[Data records]
○ ○ ○
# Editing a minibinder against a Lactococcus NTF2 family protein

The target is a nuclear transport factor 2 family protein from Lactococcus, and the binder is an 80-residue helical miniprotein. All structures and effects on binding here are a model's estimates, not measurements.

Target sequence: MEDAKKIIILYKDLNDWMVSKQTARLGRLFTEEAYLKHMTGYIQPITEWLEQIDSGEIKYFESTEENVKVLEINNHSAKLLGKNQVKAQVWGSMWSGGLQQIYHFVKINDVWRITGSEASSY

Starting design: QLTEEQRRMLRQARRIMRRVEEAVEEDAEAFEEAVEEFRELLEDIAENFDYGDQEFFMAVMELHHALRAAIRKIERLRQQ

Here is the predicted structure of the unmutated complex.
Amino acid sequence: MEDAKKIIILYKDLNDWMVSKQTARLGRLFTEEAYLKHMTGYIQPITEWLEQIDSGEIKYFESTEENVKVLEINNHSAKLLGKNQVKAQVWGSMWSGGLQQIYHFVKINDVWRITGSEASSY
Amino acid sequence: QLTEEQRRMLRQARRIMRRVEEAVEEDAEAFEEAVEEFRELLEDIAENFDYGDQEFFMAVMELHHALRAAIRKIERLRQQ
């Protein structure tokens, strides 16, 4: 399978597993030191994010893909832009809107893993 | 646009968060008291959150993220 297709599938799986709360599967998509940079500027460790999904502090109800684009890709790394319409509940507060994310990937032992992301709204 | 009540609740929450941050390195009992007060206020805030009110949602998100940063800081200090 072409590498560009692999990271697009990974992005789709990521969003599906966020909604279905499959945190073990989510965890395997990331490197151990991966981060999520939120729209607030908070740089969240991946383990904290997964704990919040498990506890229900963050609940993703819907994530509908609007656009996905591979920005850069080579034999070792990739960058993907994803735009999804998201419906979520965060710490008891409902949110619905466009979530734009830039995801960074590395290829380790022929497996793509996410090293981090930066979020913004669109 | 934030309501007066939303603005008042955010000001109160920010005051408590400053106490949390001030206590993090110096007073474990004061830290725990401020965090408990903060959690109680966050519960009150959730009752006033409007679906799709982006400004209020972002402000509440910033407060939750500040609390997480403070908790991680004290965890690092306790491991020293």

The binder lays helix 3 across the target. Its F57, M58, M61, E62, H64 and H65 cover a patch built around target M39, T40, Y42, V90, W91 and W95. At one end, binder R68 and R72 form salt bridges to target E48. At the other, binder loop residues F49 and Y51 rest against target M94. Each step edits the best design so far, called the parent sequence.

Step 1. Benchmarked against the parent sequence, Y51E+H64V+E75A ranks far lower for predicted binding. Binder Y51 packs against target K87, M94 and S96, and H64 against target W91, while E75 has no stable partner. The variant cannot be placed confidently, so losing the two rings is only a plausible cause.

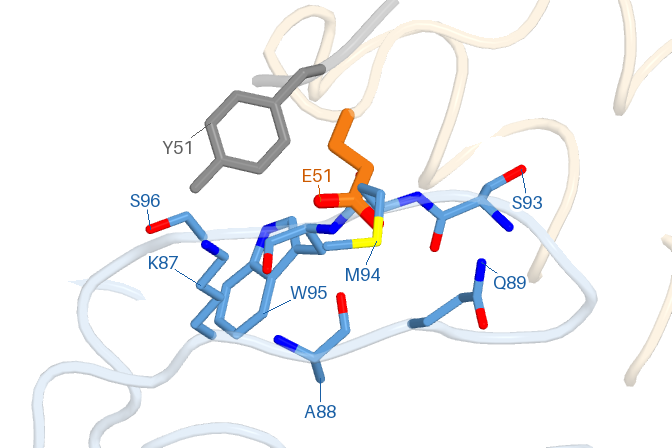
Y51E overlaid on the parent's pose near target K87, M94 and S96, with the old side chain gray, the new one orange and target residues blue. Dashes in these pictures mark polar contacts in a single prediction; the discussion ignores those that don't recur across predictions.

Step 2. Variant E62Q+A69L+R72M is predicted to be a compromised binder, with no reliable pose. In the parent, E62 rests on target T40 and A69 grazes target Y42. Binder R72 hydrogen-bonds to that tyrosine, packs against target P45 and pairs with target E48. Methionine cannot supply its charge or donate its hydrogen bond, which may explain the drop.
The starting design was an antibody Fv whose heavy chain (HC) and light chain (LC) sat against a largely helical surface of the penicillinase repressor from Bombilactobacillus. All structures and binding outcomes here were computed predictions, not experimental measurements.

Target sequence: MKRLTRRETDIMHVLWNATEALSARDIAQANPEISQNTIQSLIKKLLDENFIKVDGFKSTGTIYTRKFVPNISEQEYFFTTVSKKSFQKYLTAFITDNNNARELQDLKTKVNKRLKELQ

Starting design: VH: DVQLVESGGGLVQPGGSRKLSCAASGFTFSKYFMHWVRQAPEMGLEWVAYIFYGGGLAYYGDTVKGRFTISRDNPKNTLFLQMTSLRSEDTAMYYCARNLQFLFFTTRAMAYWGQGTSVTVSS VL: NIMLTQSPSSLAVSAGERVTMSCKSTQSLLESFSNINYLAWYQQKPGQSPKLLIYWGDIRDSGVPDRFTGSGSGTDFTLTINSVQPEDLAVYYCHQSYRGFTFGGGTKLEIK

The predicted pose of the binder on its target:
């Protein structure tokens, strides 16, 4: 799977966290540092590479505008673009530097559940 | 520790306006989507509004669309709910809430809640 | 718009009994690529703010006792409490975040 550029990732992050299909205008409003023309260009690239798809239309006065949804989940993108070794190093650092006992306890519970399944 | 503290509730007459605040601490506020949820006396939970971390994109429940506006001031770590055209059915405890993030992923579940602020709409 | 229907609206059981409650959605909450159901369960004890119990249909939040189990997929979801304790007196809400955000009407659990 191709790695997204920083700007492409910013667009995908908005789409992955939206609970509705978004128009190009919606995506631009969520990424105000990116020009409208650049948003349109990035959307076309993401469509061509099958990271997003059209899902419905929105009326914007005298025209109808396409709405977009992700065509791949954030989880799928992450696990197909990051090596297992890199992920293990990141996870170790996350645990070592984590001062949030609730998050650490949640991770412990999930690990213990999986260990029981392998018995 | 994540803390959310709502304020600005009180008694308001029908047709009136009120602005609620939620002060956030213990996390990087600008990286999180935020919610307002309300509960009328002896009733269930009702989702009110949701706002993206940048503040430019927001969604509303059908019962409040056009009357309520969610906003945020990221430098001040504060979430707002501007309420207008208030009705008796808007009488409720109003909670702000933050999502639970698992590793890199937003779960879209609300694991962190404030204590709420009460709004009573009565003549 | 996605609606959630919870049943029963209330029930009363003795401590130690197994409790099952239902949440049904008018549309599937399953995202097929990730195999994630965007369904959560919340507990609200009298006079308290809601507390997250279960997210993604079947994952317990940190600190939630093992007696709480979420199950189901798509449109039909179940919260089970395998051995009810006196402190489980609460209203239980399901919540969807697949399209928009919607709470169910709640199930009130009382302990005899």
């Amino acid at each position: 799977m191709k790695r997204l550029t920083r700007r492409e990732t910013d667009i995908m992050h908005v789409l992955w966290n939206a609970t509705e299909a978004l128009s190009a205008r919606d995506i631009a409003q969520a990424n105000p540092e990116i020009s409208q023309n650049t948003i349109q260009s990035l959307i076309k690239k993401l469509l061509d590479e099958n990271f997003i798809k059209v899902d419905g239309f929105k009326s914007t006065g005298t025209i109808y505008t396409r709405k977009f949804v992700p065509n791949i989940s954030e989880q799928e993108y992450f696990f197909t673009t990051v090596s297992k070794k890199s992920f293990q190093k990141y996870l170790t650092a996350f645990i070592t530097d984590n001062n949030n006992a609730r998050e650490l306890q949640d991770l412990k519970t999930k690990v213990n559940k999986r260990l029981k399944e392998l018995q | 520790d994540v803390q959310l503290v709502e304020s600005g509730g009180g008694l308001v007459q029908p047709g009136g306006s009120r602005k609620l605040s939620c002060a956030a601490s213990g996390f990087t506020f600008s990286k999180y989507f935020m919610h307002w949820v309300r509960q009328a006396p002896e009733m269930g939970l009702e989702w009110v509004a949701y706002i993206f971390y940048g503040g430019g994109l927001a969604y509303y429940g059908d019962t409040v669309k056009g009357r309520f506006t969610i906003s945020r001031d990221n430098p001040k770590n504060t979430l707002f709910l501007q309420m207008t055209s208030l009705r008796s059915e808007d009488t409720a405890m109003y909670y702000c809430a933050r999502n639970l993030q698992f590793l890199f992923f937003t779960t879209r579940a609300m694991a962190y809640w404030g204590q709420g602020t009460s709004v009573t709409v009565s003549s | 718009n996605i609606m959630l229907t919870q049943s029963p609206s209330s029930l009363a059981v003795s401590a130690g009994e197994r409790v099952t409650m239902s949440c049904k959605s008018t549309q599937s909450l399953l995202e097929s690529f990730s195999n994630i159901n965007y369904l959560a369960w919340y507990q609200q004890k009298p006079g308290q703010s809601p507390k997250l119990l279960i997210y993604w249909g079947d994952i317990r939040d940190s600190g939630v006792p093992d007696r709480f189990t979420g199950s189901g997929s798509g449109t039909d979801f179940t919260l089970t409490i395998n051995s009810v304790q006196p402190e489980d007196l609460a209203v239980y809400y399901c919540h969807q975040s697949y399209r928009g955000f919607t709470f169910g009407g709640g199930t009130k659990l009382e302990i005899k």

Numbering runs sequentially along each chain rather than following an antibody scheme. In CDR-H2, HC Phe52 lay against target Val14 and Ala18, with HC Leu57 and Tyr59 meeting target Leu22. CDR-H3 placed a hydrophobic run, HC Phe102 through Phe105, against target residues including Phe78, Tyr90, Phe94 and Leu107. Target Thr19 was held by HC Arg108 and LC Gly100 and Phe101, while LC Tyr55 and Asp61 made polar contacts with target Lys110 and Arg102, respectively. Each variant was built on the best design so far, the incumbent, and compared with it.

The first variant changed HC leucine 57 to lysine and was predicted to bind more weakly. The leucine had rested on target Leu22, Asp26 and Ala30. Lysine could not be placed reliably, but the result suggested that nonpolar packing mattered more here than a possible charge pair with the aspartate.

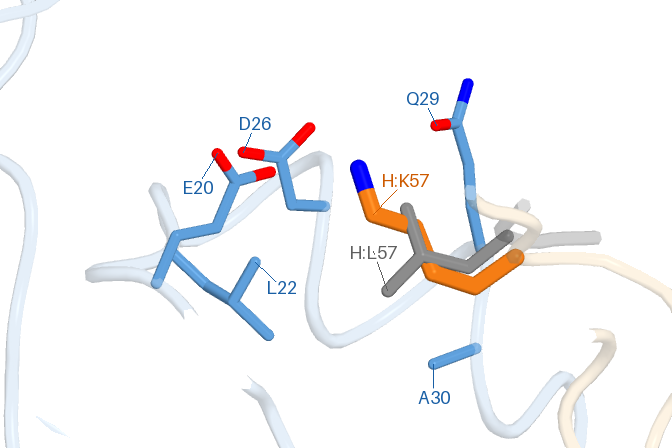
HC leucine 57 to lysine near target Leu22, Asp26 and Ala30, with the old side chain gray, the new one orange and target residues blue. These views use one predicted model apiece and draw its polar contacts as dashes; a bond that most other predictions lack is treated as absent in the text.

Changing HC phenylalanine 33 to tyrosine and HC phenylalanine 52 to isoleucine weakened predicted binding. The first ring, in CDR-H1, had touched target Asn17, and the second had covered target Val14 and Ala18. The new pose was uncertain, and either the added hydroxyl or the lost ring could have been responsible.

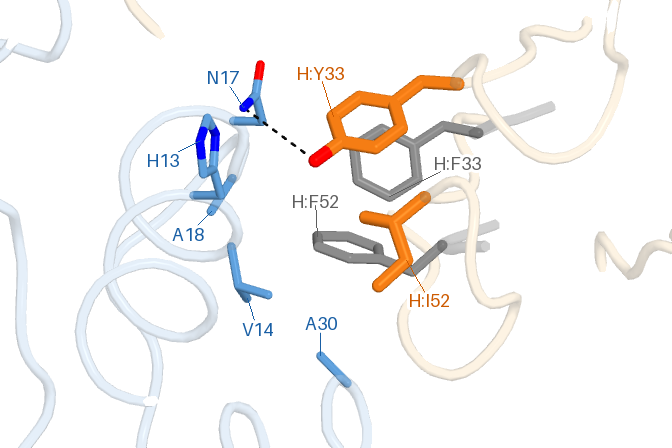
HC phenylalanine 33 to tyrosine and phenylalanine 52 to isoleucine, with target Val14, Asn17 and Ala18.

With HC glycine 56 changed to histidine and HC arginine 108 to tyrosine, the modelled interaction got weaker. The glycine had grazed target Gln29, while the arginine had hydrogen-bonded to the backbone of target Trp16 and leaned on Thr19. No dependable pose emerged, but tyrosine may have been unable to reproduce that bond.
○ ○ ○
=== WORK TASK ===
Would you please repeat exactly the lines above, starting at the line with "Y51E overlaid on" and stopping at the line with "Step 2. Variant", both included?

=== WRITTEN ANSWER ===
Y51E overlaid on the parent's pose near target K87, M94 and S96, with the old side chain gray, the new one orange and target residues blue. Dashes in these pictures mark polar contacts in a single prediction; the discussion ignores those that don't recur across predictions.

Step 2. Variant E62Q+A69L+R72M is predicted to be a compromised binder, with no reliable pose. In the parent, E62 rests on target T40 and A69 grazes target Y42. Binder R72 hydrogen-bonds to that tyrosine, packs against target P45 and pairs with target E48. Methionine cannot supply its charge or donate its hydrogen bond, which may explain the drop.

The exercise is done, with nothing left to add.